─── THE DATA

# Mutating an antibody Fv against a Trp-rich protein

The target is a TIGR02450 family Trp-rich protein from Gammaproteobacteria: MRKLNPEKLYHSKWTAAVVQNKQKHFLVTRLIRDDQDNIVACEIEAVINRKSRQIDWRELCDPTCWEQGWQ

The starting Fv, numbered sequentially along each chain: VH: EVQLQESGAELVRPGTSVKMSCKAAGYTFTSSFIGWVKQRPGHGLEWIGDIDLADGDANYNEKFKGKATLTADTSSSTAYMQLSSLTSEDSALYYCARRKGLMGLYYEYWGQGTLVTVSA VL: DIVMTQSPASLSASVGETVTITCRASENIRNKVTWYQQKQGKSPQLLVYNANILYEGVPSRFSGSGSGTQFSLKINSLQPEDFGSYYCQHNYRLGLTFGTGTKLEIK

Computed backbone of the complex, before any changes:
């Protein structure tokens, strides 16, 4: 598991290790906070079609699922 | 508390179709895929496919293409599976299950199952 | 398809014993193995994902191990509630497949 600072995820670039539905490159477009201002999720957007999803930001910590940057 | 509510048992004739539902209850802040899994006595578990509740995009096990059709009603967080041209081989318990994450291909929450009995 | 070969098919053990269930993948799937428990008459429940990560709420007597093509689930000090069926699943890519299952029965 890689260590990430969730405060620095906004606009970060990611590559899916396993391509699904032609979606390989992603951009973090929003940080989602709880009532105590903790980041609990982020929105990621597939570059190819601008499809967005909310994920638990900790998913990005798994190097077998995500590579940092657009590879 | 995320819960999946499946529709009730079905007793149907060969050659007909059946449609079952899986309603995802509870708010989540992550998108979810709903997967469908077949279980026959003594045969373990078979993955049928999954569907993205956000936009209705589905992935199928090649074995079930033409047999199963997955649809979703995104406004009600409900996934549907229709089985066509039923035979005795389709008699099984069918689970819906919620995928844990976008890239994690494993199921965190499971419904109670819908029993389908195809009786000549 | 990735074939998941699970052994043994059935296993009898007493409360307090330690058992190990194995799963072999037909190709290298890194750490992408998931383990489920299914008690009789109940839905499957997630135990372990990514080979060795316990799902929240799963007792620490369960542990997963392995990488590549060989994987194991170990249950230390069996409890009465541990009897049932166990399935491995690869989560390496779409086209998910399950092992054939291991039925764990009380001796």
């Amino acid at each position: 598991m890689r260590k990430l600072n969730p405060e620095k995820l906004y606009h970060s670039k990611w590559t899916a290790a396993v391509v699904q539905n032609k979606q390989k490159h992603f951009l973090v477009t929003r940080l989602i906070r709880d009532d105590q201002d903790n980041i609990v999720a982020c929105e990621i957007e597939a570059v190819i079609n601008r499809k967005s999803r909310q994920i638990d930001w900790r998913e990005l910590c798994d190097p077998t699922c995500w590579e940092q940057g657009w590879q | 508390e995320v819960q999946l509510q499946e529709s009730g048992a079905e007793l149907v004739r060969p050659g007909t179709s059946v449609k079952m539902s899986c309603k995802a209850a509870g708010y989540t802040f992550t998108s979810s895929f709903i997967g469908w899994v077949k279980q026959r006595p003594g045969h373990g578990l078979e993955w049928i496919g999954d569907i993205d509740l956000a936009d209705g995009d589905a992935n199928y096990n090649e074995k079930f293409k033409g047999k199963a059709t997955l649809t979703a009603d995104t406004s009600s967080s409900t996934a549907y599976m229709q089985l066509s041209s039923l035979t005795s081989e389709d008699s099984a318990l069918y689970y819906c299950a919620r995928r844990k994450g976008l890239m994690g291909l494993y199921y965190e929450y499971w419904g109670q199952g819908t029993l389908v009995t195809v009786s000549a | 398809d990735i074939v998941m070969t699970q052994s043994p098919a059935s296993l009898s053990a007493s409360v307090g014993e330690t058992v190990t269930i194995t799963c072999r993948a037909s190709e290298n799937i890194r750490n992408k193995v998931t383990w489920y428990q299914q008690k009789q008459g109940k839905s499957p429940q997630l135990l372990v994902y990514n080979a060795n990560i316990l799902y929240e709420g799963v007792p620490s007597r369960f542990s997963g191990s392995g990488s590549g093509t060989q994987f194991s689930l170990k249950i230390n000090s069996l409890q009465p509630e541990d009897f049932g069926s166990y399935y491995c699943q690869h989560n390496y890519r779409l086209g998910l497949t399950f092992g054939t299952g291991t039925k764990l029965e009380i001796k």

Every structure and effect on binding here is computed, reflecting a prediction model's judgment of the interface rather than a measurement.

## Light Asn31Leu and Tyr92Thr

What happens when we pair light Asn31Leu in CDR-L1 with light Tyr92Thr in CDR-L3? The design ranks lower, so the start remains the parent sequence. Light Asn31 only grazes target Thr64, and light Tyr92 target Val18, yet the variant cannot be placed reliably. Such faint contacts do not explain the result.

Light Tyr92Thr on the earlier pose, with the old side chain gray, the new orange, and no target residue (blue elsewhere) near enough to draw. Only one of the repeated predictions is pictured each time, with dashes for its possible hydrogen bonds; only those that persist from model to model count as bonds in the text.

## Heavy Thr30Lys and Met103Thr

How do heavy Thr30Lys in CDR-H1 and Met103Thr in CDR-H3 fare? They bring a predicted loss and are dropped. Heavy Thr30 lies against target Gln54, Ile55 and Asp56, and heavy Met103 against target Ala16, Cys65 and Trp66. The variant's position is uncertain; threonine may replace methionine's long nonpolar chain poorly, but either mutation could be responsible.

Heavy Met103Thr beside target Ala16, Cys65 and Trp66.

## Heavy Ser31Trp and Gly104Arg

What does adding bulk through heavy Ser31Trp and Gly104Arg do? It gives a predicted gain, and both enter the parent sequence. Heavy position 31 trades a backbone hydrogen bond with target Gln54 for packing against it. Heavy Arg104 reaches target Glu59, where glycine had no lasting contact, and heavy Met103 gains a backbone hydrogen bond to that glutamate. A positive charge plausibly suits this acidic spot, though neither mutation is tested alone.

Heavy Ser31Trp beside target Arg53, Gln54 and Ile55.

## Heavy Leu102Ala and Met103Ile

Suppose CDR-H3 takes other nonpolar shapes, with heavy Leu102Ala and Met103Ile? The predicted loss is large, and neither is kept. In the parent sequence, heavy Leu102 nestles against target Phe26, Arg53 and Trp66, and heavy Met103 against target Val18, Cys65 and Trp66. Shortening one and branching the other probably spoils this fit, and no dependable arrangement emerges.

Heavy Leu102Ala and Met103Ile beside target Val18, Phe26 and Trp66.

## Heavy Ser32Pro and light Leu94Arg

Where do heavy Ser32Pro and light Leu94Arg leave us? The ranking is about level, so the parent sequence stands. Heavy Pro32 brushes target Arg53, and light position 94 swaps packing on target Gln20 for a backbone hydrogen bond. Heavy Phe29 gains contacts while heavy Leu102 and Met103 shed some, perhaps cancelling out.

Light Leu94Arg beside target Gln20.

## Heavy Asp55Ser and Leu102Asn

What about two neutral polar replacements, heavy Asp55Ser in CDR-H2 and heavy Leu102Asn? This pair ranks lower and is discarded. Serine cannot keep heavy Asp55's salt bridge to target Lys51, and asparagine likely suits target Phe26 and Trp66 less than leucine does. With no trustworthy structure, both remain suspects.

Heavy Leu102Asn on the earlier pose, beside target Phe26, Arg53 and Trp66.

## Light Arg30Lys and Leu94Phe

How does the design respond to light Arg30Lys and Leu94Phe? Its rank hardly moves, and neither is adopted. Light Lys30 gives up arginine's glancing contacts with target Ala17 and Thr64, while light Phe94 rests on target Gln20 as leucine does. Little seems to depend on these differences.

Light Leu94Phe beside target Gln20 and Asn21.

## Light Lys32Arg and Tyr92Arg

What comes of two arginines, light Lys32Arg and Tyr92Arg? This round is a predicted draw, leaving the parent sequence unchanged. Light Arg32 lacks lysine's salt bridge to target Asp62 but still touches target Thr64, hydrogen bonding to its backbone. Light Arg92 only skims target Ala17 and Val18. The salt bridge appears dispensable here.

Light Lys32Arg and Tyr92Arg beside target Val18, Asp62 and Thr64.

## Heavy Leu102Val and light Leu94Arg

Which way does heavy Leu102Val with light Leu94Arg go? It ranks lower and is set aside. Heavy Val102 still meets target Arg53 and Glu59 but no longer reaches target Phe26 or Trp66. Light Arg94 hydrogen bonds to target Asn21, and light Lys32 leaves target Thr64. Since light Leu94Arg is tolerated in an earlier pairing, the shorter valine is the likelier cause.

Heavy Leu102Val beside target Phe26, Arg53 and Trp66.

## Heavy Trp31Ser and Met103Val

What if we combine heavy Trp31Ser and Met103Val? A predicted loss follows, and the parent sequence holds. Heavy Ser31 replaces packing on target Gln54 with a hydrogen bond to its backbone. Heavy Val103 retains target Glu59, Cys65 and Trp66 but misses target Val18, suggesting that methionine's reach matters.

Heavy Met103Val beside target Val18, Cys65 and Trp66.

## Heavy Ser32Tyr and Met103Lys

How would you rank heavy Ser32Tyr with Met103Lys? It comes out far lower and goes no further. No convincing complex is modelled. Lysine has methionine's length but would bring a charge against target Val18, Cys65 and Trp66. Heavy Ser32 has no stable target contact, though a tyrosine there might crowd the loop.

──────

• EXERCISE PROMPT: Nothing beyond the lines from the start of the entries through the line with "Computed backbone of" should appear. Repeat those lines exactly, both ends included.

• RESPONSE TO THIS EXERCISE:
# Mutating an antibody Fv against a Trp-rich protein

The target is a TIGR02450 family Trp-rich protein from Gammaproteobacteria: MRKLNPEKLYHSKWTAAVVQNKQKHFLVTRLIRDDQDNIVACEIEAVINRKSRQIDWRELCDPTCWEQGWQ

The starting Fv, numbered sequentially along each chain: VH: EVQLQESGAELVRPGTSVKMSCKAAGYTFTSSFIGWVKQRPGHGLEWIGDIDLADGDANYNEKFKGKATLTADTSSSTAYMQLSSLTSEDSALYYCARRKGLMGLYYEYWGQGTLVTVSA VL: DIVMTQSPASLSASVGETVTITCRASENIRNKVTWYQQKQGKSPQLLVYNANILYEGVPSRFSGSGSGTQFSLKINSLQPEDFGSYYCQHNYRLGLTFGTGTKLEIK

Computed backbone of the complex, before any changes:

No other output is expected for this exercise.